- Born: 20 February 1978 (age 48) Kathmandu, Nepal
- Spouse: Kumar Raj Bahadur Singh ​ ​(m. 2003)​
- Issue: Parthav Bahadur Singh

Names
- Prerana Rajya Lakshmi Devi Singh
- Dynasty: Shah dynasty
- Father: Gyanendra of Nepal
- Mother: Komal of Nepal
- Religion: Hinduism

= Prerana Shah Singh =

Princess Prerana Rajya Lakshmi Devi Singh of Nepal (प्रेरणा राज्यलक्ष्मी सिंह; born 20 February 1978) is the daughter of Gyanendra, the last king of Nepal, and Queen Komal.

== Life ==
She attended University of Roehampton, Surrey, United Kingdom (BA).

Name Prerana means "Inspiration" in Nepali.

Princess Prerana married Kumar Raj Bahadur Singh on 22 January 2003. The wedding took place at Narayanhity Palace; the bride wore a red sari woven with gold thread.

They have one son:

- Parthav Bahadur Singh (b. 10 October 2004 at King Birendra Military Hospital, Chhauni).

==Abolition of monarchy in Nepal==

The monarchy in Nepal was abolished in 2008 after the Constituent Assembly election.

== Health ==
On 8 April 2017, Princess Prerana was hospitalised at the Thapathali-based Norvic International Hospital after suffering a stroke.

“She might need to stay at the hospital quite longer,” a hospital source said, informing that her condition was stable.

Consultant neurologist Dr Pankaj Jalan has been attending to the former royal.

The hospital has been just giving her “a conservative medication” and observing the effects, the source added.

It has been learned that Gyanendra visited his 39-year-old daughter at the Hospital on Friday and Saturday.

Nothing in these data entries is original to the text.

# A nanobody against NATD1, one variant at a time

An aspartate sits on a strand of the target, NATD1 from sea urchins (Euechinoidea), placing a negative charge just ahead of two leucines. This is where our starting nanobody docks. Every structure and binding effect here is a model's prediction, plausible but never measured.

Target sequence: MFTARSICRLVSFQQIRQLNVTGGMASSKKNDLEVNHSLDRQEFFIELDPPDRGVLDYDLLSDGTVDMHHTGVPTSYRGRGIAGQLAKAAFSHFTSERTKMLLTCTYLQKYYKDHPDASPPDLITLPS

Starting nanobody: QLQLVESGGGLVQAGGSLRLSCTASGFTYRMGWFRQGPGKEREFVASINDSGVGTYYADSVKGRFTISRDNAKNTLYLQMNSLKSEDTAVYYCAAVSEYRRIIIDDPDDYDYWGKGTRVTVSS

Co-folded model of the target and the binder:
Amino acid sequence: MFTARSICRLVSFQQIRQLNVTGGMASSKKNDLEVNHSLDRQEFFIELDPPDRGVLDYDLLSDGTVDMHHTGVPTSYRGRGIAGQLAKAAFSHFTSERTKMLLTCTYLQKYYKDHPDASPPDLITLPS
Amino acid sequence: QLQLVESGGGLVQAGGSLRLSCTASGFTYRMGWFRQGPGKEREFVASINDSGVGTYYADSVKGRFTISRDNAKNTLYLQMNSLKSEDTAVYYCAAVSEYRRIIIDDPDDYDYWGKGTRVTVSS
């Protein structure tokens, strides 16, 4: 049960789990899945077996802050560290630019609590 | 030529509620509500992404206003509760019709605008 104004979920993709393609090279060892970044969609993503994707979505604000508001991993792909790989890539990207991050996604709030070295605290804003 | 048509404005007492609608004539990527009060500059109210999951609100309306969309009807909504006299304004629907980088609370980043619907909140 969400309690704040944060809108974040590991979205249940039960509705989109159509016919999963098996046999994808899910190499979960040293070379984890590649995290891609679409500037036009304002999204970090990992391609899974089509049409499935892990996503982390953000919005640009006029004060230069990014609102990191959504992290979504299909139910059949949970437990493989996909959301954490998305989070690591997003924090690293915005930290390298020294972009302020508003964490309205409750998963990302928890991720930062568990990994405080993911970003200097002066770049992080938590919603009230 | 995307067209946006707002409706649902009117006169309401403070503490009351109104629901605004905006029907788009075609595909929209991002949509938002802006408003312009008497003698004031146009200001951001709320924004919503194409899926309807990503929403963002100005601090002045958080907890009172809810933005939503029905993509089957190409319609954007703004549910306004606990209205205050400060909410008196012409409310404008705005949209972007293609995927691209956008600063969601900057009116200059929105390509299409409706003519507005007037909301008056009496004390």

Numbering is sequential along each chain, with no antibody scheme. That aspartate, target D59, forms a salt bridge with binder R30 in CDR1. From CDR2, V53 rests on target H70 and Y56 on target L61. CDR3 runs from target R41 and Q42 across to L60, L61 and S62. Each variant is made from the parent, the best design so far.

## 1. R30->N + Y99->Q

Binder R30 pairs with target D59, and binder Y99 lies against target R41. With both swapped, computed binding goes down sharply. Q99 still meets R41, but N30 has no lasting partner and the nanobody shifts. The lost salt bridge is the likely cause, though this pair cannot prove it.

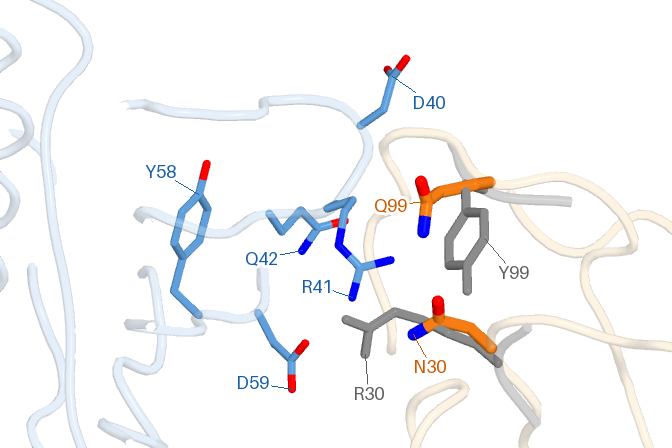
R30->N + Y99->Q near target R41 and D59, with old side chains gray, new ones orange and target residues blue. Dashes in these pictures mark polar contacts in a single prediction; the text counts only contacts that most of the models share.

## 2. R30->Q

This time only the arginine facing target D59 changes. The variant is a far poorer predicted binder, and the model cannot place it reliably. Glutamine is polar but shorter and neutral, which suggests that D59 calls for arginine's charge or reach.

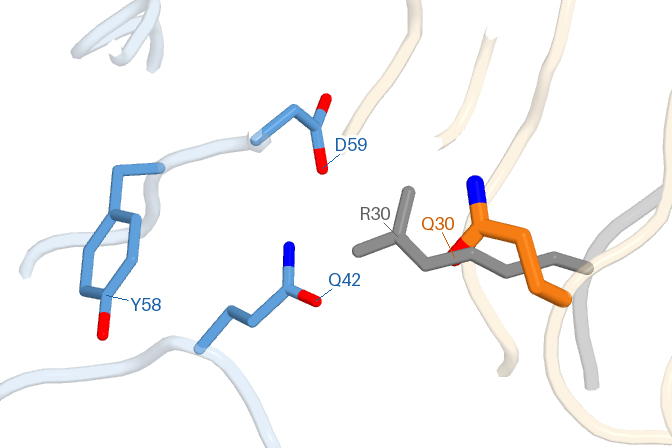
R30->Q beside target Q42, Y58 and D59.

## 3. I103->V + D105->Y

On 20 April 2021 the former king and queen tested positive for COVID-19 on their return from the Maha Kumbh, a religious festival in India attended by millions of Hindu pilgrims. The couple and their daughter Prerana Rajya Lakshmi Devi Singh were admitted to the Norvic International Hospital in Kathmandu for treatment.

== Patronages ==
- Vice-Chairman of The Himani Trust.

==Honours==
- National Honours
- Member First Class of the Order of Gorkha Dakshina Bahu, 1st class (23/10/2001).
- Member of the Order of Tri Shakti Patta, 1st class (21/10/2005).
- Commemorative Silver Jubilee Medal of King Birendra (31/01/1997).
- King Gyanendra Investiture Medal (04/06/2001).